For this exercise, output the entries below exactly from the line that holds "Nothing was measured" to the line that holds "I64D laid onto", both ends included. No pictures belong in the copy.
--- START ---
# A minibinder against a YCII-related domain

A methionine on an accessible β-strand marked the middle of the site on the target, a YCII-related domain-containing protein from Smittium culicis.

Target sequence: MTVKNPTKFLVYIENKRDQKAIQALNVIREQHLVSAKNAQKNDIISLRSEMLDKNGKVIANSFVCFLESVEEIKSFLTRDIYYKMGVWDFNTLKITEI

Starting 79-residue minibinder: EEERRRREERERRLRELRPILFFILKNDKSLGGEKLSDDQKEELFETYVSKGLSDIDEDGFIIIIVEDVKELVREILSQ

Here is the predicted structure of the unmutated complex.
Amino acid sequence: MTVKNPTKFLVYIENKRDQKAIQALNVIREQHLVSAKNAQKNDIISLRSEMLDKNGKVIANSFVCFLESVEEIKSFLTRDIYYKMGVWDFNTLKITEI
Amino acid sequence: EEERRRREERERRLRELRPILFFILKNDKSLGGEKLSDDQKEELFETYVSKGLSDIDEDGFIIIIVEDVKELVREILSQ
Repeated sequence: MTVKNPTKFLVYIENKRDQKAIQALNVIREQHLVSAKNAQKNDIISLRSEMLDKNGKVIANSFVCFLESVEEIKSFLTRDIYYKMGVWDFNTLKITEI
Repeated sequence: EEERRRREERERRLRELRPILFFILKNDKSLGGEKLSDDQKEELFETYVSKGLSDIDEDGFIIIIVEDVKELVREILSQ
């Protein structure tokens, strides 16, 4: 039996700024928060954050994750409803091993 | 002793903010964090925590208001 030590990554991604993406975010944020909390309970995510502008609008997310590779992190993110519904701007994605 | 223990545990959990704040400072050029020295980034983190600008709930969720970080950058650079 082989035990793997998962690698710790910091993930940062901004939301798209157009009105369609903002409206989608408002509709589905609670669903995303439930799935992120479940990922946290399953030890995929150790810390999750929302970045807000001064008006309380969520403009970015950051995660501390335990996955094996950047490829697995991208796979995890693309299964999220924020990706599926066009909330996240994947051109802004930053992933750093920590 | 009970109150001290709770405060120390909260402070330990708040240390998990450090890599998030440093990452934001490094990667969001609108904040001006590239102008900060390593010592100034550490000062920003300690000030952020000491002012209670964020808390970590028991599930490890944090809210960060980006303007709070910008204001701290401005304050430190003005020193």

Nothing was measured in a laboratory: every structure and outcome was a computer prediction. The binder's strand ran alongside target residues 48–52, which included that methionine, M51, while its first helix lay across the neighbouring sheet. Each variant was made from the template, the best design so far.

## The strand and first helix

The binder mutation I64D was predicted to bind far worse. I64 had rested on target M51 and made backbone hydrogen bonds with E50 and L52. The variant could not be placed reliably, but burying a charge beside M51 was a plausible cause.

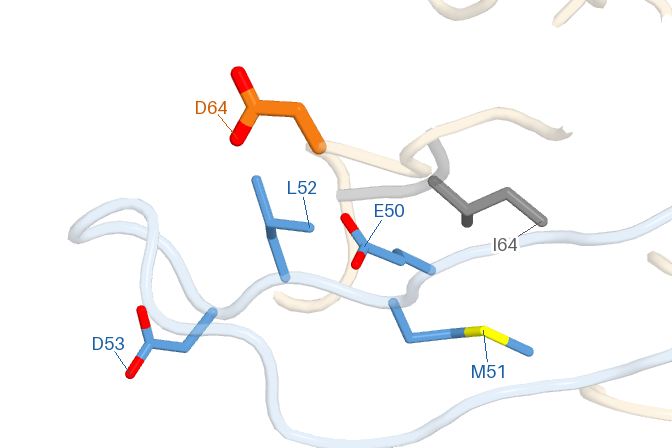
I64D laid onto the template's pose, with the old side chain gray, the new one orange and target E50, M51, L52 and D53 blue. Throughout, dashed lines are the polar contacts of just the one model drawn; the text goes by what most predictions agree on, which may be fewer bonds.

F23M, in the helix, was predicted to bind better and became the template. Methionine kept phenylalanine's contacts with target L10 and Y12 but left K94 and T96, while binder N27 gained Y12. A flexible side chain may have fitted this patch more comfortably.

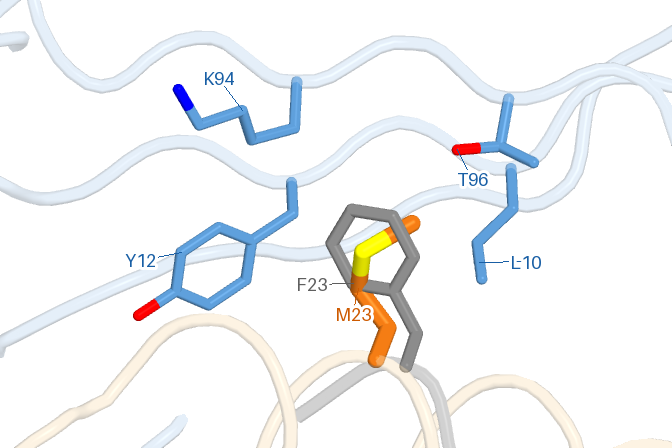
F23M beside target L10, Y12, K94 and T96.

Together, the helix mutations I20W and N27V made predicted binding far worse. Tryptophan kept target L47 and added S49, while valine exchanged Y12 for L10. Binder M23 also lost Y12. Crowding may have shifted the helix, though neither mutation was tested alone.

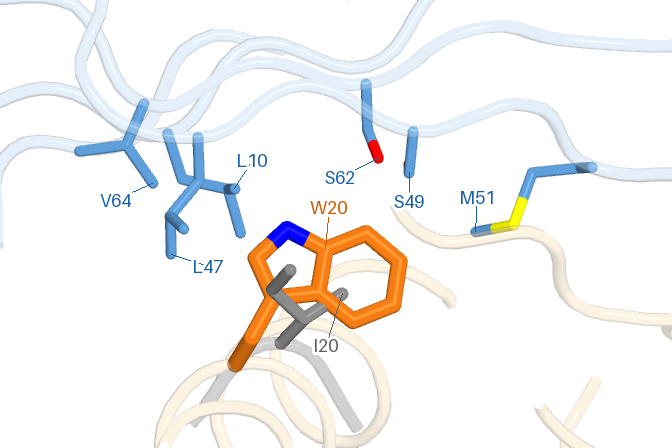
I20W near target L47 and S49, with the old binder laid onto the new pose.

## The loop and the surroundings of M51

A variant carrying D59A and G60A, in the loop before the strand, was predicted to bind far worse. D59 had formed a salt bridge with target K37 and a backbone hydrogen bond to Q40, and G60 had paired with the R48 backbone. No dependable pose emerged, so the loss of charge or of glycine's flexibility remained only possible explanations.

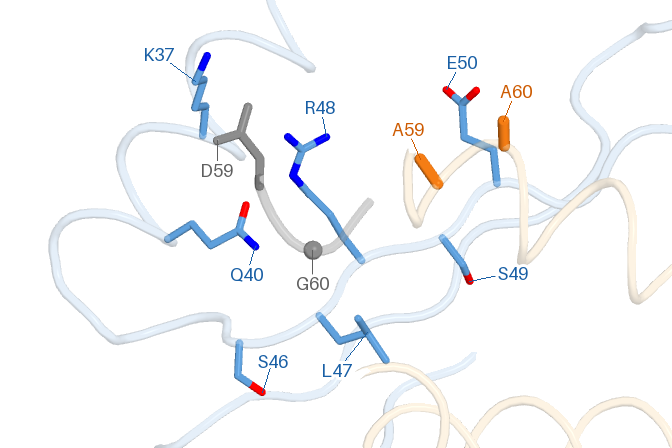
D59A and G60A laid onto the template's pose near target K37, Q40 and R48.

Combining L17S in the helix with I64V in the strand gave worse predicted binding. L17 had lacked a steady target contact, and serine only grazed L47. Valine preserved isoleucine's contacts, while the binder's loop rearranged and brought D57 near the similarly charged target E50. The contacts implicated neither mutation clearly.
--- END ---
--- START ---
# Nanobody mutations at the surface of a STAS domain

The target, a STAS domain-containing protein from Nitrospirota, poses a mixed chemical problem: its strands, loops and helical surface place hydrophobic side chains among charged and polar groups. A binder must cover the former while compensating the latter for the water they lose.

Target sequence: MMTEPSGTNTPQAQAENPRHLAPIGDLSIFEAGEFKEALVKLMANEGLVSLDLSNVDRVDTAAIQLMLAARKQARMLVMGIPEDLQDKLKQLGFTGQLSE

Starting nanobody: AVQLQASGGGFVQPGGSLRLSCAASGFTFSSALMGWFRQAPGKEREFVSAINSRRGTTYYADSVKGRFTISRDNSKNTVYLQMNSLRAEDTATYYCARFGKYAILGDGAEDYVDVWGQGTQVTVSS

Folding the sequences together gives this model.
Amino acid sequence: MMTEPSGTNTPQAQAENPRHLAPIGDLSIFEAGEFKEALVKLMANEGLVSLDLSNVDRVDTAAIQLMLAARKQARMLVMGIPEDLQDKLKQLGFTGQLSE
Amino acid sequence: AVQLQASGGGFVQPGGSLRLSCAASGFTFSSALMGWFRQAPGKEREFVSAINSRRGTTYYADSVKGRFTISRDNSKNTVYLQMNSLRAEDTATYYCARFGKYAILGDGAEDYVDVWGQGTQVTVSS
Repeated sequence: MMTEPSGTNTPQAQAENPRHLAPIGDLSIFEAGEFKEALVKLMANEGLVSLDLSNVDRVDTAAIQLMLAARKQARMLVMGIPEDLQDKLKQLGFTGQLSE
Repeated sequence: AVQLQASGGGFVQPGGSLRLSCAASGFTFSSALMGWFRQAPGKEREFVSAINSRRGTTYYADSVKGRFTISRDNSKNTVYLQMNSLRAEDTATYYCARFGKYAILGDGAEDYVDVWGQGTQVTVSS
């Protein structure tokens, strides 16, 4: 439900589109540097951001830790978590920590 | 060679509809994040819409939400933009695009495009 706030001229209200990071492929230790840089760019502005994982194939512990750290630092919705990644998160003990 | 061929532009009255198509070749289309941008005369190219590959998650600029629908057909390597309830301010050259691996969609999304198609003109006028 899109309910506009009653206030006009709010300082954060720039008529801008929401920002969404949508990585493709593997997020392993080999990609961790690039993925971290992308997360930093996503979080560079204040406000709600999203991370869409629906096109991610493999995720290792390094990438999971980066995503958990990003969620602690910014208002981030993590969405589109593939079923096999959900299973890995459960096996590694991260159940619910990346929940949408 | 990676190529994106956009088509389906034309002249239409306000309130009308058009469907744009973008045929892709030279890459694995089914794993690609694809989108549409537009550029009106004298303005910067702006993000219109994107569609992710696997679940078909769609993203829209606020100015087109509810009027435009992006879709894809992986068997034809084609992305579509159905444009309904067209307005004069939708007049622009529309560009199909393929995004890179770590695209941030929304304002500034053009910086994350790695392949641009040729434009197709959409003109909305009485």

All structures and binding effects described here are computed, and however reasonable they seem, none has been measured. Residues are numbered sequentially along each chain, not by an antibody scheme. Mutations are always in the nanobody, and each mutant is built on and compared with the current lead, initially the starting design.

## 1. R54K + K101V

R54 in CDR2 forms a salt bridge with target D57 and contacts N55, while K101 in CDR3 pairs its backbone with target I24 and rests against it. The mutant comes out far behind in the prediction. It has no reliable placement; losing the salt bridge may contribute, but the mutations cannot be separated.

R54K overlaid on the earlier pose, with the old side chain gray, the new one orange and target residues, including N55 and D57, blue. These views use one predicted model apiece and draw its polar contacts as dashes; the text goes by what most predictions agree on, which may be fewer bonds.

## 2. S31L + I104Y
--- END ---
** ANSWER AREA **
Nothing was measured in a laboratory: every structure and outcome was a computer prediction. The binder's strand ran alongside target residues 48–52, which included that methionine, M51, while its first helix lay across the neighbouring sheet. Each variant was made from the template, the best design so far.

## The strand and first helix

The binder mutation I64D was predicted to bind far worse. I64 had rested on target M51 and made backbone hydrogen bonds with E50 and L52. The variant could not be placed reliably, but burying a charge beside M51 was a plausible cause.

I64D laid onto the template's pose, with the old side chain gray, the new one orange and target E50, M51, L52 and D53 blue. Throughout, dashed lines are the polar contacts of just the one model drawn; the text goes by what most predictions agree on, which may be fewer bonds.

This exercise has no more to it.